START Extracted entries
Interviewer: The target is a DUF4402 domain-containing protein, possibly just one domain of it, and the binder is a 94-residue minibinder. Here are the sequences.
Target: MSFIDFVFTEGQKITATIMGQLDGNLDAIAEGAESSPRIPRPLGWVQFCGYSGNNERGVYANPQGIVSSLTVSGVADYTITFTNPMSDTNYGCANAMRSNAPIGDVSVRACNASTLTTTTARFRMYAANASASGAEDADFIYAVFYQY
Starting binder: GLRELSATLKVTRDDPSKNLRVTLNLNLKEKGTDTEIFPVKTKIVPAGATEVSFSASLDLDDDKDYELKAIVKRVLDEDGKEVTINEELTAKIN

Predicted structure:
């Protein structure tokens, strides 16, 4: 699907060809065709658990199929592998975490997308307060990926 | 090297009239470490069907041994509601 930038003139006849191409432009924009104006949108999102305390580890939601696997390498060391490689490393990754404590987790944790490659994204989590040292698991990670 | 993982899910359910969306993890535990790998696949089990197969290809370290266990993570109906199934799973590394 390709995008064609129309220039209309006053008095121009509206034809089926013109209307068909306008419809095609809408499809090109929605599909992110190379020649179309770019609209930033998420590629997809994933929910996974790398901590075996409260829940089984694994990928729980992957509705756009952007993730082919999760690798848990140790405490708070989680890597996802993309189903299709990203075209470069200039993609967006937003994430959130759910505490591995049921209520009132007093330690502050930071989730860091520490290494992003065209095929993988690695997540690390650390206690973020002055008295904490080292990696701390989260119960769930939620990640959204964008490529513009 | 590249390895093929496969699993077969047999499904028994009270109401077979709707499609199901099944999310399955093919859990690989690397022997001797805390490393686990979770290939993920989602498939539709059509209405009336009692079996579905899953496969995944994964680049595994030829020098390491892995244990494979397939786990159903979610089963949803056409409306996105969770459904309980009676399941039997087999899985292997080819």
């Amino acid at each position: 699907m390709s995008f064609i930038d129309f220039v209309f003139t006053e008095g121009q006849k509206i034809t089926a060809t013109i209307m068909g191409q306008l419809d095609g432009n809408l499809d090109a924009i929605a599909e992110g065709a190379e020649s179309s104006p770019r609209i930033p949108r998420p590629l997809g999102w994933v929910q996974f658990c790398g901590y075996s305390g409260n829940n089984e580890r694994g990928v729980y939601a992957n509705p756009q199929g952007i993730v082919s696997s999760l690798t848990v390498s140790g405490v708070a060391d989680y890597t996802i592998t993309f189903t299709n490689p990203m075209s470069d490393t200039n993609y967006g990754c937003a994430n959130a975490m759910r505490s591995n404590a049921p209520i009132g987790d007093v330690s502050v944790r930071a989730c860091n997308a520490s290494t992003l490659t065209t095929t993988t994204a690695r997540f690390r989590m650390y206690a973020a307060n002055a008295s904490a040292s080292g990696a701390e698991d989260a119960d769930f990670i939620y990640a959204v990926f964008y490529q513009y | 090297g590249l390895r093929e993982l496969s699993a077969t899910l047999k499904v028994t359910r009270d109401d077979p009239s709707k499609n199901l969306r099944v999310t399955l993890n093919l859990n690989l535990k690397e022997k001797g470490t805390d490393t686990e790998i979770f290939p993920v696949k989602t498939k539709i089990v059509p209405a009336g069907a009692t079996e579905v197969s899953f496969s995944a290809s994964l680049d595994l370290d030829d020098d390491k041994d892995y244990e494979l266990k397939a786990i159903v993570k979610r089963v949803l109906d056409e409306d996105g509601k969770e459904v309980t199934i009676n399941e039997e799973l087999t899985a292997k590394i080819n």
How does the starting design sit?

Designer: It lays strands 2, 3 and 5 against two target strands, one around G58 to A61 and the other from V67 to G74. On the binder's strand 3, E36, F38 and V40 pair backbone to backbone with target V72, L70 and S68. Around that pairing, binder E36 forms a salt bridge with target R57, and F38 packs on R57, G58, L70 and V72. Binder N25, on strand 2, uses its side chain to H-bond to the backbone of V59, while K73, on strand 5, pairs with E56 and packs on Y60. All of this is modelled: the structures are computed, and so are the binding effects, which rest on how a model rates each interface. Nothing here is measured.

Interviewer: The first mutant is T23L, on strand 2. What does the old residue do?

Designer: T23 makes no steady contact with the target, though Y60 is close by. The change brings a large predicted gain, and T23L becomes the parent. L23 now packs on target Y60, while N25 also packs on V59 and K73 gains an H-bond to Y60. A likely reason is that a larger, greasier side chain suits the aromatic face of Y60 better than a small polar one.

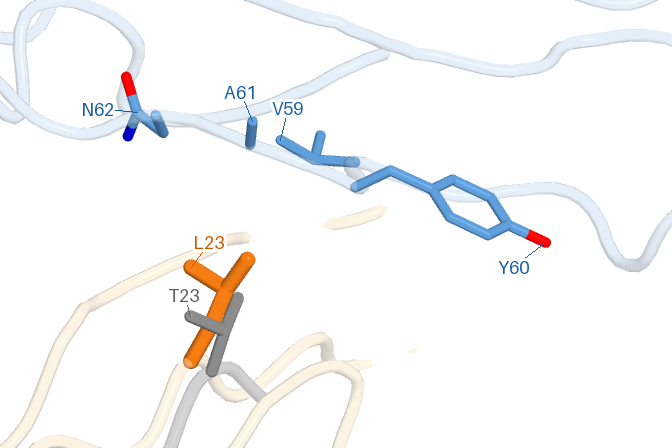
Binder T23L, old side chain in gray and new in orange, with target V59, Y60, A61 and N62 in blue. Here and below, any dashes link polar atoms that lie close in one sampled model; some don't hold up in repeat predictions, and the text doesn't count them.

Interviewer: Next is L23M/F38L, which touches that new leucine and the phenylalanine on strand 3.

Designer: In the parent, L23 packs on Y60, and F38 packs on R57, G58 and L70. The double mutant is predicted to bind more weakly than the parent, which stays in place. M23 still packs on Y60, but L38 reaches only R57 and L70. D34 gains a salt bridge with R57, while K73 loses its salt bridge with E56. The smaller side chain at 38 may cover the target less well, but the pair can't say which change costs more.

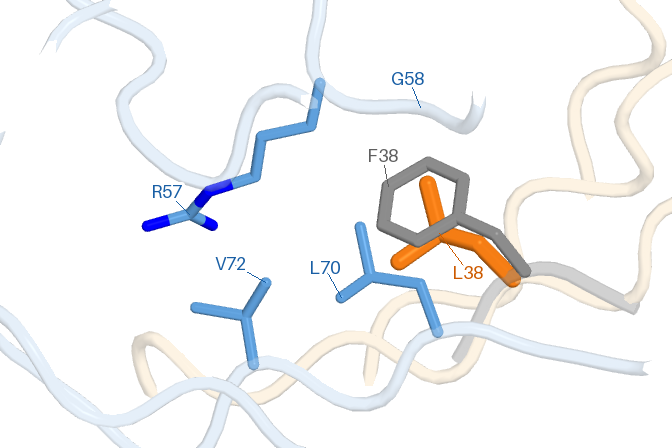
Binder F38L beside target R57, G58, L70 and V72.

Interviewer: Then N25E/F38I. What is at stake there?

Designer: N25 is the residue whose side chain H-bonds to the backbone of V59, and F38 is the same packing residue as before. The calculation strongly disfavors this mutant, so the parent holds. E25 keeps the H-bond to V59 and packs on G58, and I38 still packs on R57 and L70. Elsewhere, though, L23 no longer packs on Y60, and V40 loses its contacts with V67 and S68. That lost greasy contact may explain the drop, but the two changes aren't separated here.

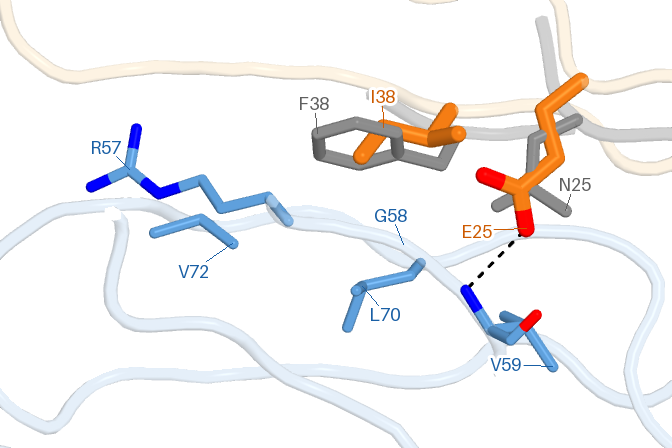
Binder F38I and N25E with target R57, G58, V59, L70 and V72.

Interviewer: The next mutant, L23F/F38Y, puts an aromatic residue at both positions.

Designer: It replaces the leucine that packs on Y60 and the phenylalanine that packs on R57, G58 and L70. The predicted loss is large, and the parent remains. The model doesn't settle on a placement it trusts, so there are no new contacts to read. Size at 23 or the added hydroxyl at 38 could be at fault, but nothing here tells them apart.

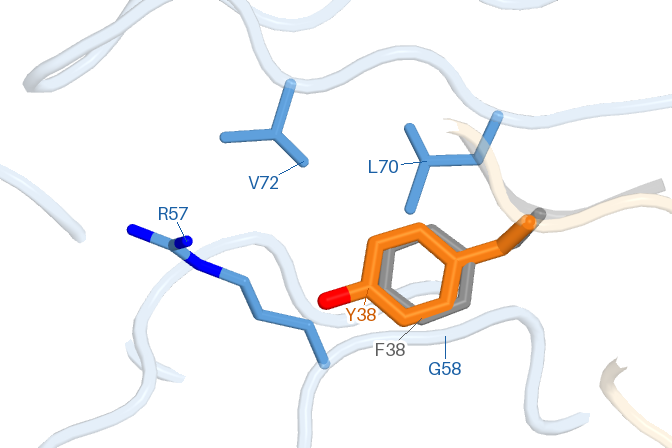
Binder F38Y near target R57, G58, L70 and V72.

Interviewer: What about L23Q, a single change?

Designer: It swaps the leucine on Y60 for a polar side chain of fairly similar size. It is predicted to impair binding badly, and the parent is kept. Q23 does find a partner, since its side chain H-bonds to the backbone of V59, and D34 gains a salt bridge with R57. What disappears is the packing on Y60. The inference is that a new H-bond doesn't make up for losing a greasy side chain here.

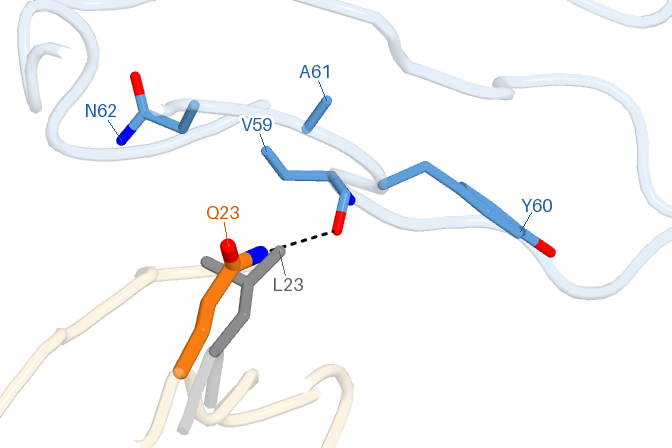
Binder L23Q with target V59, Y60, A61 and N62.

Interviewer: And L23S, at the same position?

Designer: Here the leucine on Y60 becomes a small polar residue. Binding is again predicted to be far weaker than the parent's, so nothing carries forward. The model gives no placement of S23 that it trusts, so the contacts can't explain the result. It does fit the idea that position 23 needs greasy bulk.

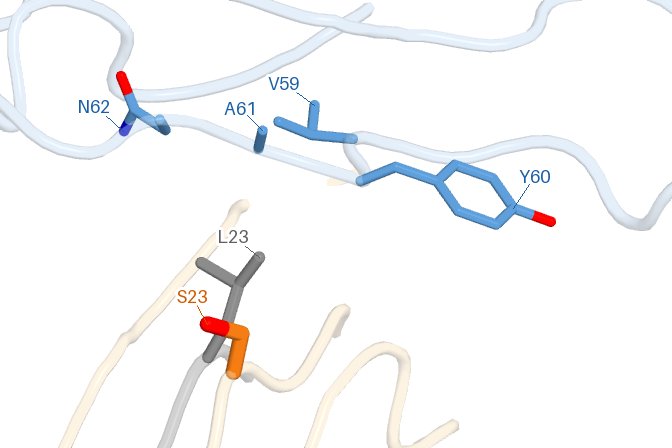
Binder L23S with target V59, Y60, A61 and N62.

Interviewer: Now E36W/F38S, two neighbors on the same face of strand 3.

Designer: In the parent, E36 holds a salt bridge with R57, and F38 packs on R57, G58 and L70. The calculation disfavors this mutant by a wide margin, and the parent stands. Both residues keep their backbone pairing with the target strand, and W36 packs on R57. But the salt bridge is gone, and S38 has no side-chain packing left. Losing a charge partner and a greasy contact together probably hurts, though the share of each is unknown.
END Extracted entries
- **About this task**
Copy out the data above to the letter, and keep every picture out of it.

- **Reply**
Interviewer: The target is a DUF4402 domain-containing protein, possibly just one domain of it, and the binder is a 94-residue minibinder. Here are the sequences.
Target: MSFIDFVFTEGQKITATIMGQLDGNLDAIAEGAESSPRIPRPLGWVQFCGYSGNNERGVYANPQGIVSSLTVSGVADYTITFTNPMSDTNYGCANAMRSNAPIGDVSVRACNASTLTTTTARFRMYAANASASGAEDADFIYAVFYQY
Starting binder: GLRELSATLKVTRDDPSKNLRVTLNLNLKEKGTDTEIFPVKTKIVPAGATEVSFSASLDLDDDKDYELKAIVKRVLDEDGKEVTINEELTAKIN

Predicted structure:
């Protein structure tokens, strides 16, 4: 699907060809065709658990199929592998975490997308307060990926 | 090297009239470490069907041994509601 930038003139006849191409432009924009104006949108999102305390580890939601696997390498060391490689490393990754404590987790944790490659994204989590040292698991990670 | 993982899910359910969306993890535990790998696949089990197969290809370290266990993570109906199934799973590394 390709995008064609129309220039209309006053008095121009509206034809089926013109209307068909306008419809095609809408499809090109929605599909992110190379020649179309770019609209930033998420590629997809994933929910996974790398901590075996409260829940089984694994990928729980992957509705756009952007993730082919999760690798848990140790405490708070989680890597996802993309189903299709990203075209470069200039993609967006937003994430959130759910505490591995049921209520009132007093330690502050930071989730860091520490290494992003065209095929993988690695997540690390650390206690973020002055008295904490080292990696701390989260119960769930939620990640959204964008490529513009 | 590249390895093929496969699993077969047999499904028994009270109401077979709707499609199901099944999310399955093919859990690989690397022997001797805390490393686990979770290939993920989602498939539709059509209405009336009692079996579905899953496969995944994964680049595994030829020098390491892995244990494979397939786990159903979610089963949803056409409306996105969770459904309980009676399941039997087999899985292997080819």
């Amino acid at each position: 699907m390709s995008f064609i930038d129309f220039v209309f003139t006053e008095g121009q006849k509206i034809t089926a060809t013109i209307m068909g191409q306008l419809d095609g432009n809408l499809d090109a924009i929605a599909e992110g065709a190379e020649s179309s104006p770019r609209i930033p949108r998420p590629l997809g999102w994933v929910q996974f658990c790398g901590y075996s305390g409260n829940n089984e580890r694994g990928v729980y939601a992957n509705p756009q199929g952007i993730v082919s696997s999760l690798t848990v390498s140790g405490v708070a060391d989680y890597t996802i592998t993309f189903t299709n490689p990203m075209s470069d490393t200039n993609y967006g990754c937003a994430n959130a975490m759910r505490s591995n404590a049921p209520i009132g987790d007093v330690s502050v944790r930071a989730c860091n997308a520490s290494t992003l490659t065209t095929t993988t994204a690695r997540f690390r989590m650390y206690a973020a307060n002055a008295s904490a040292s080292g990696a701390e698991d989260a119960d769930f990670i939620y990640a959204v990926f964008y490529q513009y | 090297g590249l390895r093929e993982l496969s699993a077969t899910l047999k499904v028994t359910r009270d109401d077979p009239s709707k499609n199901l969306r099944v999310t399955l993890n093919l859990n690989l535990k690397e022997k001797g470490t805390d490393t686990e790998i979770f290939p993920v696949k989602t498939k539709i089990v059509p209405a009336g069907a009692t079996e579905v197969s899953f496969s995944a290809s994964l680049d595994l370290d030829d020098d390491k041994d892995y244990e494979l266990k397939a786990i159903v993570k979610r089963v949803l109906d056409e409306d996105g509601k969770e459904v309980t199934i009676n399941e039997e799973l087999t899985a292997k590394i080819n």
How does the starting design sit?

Designer: It lays strands 2, 3 and 5 against two target strands, one around G58 to A61 and the other from V67 to G74. On the binder's strand 3, E36, F38 and V40 pair backbone to backbone with target V72, L70 and S68. Around that pairing, binder E36 forms a salt bridge with target R57, and F38 packs on R57, G58, L70 and V72. Binder N25, on strand 2, uses its side chain to H-bond to the backbone of V59, while K73, on strand 5, pairs with E56 and packs on Y60. All of this is modelled: the structures are computed, and so are the binding effects, which rest on how a model rates each interface. Nothing here is measured.

Interviewer: The first mutant is T23L, on strand 2. What does the old residue do?

Designer: T23 makes no steady contact with the target, though Y60 is close by. The change brings a large predicted gain, and T23L becomes the parent. L23 now packs on target Y60, while N25 also packs on V59 and K73 gains an H-bond to Y60. A likely reason is that a larger, greasier side chain suits the aromatic face of Y60 better than a small polar one.

Binder T23L, old side chain in gray and new in orange, with target V59, Y60, A61 and N62 in blue. Here and below, any dashes link polar atoms that lie close in one sampled model; some don't hold up in repeat predictions, and the text doesn't count them.

Interviewer: Next is L23M/F38L, which touches that new leucine and the phenylalanine on strand 3.

Designer: In the parent, L23 packs on Y60, and F38 packs on R57, G58 and L70. The double mutant is predicted to bind more weakly than the parent, which stays in place. M23 still packs on Y60, but L38 reaches only R57 and L70. D34 gains a salt bridge with R57, while K73 loses its salt bridge with E56. The smaller side chain at 38 may cover the target less well, but the pair can't say which change costs more.

Binder F38L beside target R57, G58, L70 and V72.

Interviewer: Then N25E/F38I. What is at stake there?

Designer: N25 is the residue whose side chain H-bonds to the backbone of V59, and F38 is the same packing residue as before. The calculation strongly disfavors this mutant, so the parent holds. E25 keeps the H-bond to V59 and packs on G58, and I38 still packs on R57 and L70. Elsewhere, though, L23 no longer packs on Y60, and V40 loses its contacts with V67 and S68. That lost greasy contact may explain the drop, but the two changes aren't separated here.

Binder F38I and N25E with target R57, G58, V59, L70 and V72.

Interviewer: The next mutant, L23F/F38Y, puts an aromatic residue at both positions.

Designer: It replaces the leucine that packs on Y60 and the phenylalanine that packs on R57, G58 and L70. The predicted loss is large, and the parent remains. The model doesn't settle on a placement it trusts, so there are no new contacts to read. Size at 23 or the added hydroxyl at 38 could be at fault, but nothing here tells them apart.

Binder F38Y near target R57, G58, L70 and V72.

Interviewer: What about L23Q, a single change?

Designer: It swaps the leucine on Y60 for a polar side chain of fairly similar size. It is predicted to impair binding badly, and the parent is kept. Q23 does find a partner, since its side chain H-bonds to the backbone of V59, and D34 gains a salt bridge with R57. What disappears is the packing on Y60. The inference is that a new H-bond doesn't make up for losing a greasy side chain here.

Binder L23Q with target V59, Y60, A61 and N62.

Interviewer: And L23S, at the same position?

Designer: Here the leucine on Y60 becomes a small polar residue. Binding is again predicted to be far weaker than the parent's, so nothing carries forward. The model gives no placement of S23 that it trusts, so the contacts can't explain the result. It does fit the idea that position 23 needs greasy bulk.

Binder L23S with target V59, Y60, A61 and N62.

Interviewer: Now E36W/F38S, two neighbors on the same face of strand 3.

Designer: In the parent, E36 holds a salt bridge with R57, and F38 packs on R57, G58 and L70. The calculation disfavors this mutant by a wide margin, and the parent stands. Both residues keep their backbone pairing with the target strand, and W36 packs on R57. But the salt bridge is gone, and S38 has no side-chain packing left. Losing a charge partner and a greasy contact together probably hurts, though the share of each is unknown.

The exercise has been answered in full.